Questions were asked in the municipal council. Was it worth replacing the mechanism, spending ratepayers' money on sounding the hours, an amenity that nobody needed? (The convenient answer was non: there was already a bell above the Mairie in the centre of the village which rang the hours. Not as far-reaching or as prestigious as the trademark bell tower had been, and a minute or two fast, by design: a healthy, you-heard-it-here-first, republican independence from the church had to be fostered.)
But there were other considerations. In the bell tower there were in fact two mechanisms, one to sound the hours on the hour or thereby, and the other to operate the church bells. After the ruin of the chapel attached to the château, a new church was built in the 17th century further down the hill, on the top edge of what was then the new village. No tower or spire or even a belfry was added: there was a perfectly good bell tower already, even if it meant that some poor wight had to pick his way up the rocks to the top of the hill before services and heave on the bell-ropes.
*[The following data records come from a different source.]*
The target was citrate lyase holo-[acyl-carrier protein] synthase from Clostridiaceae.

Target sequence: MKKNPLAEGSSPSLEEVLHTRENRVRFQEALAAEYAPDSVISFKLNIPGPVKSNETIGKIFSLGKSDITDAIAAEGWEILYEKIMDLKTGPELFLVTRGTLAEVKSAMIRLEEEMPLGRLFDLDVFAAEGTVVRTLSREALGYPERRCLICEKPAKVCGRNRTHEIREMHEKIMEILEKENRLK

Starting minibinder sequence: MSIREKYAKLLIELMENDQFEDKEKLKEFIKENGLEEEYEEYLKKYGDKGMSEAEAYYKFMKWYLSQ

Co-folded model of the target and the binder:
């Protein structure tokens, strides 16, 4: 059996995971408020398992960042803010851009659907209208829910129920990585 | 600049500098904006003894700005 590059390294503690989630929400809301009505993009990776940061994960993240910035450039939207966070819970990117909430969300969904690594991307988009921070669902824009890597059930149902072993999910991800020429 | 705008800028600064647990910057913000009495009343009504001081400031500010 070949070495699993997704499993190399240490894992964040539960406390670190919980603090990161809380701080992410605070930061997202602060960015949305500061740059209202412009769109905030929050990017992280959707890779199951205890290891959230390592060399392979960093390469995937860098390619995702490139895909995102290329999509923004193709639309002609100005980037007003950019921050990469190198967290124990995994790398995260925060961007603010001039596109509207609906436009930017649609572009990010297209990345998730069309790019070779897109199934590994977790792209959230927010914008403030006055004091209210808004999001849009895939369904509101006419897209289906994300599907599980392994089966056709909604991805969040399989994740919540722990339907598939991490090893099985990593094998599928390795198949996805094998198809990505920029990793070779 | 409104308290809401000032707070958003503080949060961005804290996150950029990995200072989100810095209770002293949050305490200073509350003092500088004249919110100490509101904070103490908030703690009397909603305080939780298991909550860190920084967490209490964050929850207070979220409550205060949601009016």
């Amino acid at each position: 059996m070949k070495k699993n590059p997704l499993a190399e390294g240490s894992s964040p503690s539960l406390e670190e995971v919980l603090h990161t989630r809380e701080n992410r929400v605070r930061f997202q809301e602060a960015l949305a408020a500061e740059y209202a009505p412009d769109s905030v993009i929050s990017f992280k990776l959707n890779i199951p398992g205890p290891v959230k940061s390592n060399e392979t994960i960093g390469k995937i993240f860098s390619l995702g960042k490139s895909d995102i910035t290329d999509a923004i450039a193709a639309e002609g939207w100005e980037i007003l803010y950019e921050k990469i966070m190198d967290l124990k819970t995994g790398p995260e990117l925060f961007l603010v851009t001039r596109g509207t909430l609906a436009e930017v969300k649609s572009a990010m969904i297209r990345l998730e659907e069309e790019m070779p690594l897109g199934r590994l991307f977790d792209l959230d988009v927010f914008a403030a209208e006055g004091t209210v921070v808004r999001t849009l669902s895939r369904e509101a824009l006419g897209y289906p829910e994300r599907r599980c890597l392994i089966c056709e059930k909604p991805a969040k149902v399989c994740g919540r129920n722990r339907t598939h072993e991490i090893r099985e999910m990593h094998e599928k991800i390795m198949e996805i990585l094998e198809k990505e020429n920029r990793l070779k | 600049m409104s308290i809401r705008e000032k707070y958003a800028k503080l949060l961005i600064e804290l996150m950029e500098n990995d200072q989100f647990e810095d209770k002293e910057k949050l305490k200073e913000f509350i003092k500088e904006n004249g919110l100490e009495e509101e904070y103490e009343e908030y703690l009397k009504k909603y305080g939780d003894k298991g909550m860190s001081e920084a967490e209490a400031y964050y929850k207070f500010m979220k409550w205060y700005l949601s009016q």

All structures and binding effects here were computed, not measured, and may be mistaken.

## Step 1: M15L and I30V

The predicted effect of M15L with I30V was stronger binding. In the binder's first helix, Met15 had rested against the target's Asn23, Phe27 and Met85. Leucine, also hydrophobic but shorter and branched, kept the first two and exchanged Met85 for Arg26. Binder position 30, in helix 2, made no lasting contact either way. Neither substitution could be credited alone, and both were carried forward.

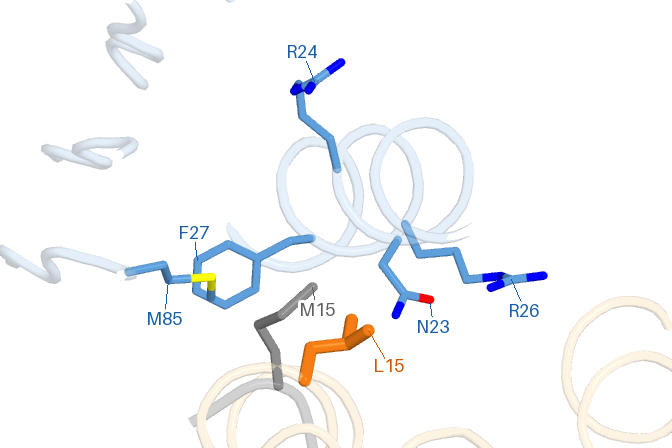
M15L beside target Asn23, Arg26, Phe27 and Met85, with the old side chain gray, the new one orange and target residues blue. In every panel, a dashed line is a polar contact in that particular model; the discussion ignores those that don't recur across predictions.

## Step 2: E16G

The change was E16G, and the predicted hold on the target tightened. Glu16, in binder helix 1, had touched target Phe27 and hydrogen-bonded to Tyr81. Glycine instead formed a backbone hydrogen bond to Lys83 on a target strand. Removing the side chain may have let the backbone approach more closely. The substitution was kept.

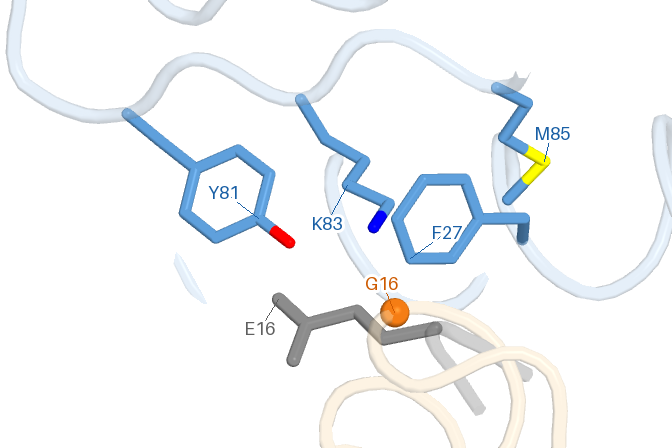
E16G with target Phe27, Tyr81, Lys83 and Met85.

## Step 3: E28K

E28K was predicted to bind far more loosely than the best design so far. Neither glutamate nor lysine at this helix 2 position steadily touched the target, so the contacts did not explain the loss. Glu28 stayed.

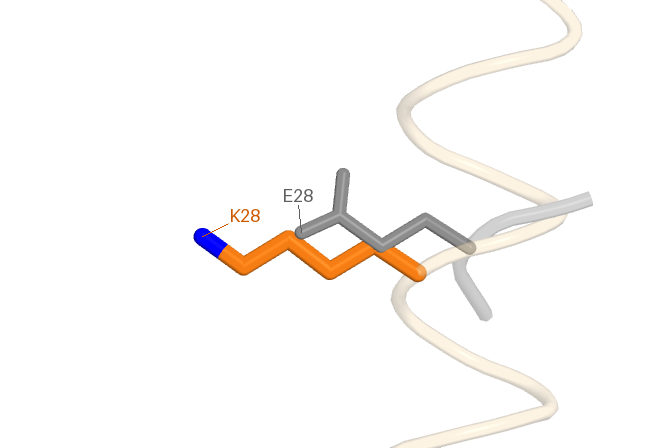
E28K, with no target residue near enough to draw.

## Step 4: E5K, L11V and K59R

Thirty years or so ago this alpinist bell-ringer was replaced by a well-earthed electrical mechanism operated from inside the church. Through storm and tempest, thunder and particularly lightning the church bells continued to ring, calling the faithful to mass, tolling the knell (one stroke for each year of the departed's life) and sounding the Angelus (three strokes, pause, another three, pause, another three, pause, twelve quick strokes, don't ask me why) at 7am, noon and 7pm. But the passing hours were mute.
This wouldn't do, particularly in a country like France, where the separation of church and state is so marked as to be a matter of national pride. There's a stark division between the spiritual and the temporal, and there's nothing quite so temporal as time.
* * *
VERY EARLY the other morning, just before Christmas, our cat Pinot came upstairs and, as often happens, made a nuisance of himself, jumping up on things, rushing and clawbing, until one of us gets up to let him out on to the roof. So I heaved myself out of bed and opened the window on to a clear frosty moonlit night, a moonscape of the village with the bell tower and the Pont du Diable, the Devil's Bridge - another trademark - floodlit against the indigo backcloth of the Espinouse mountains.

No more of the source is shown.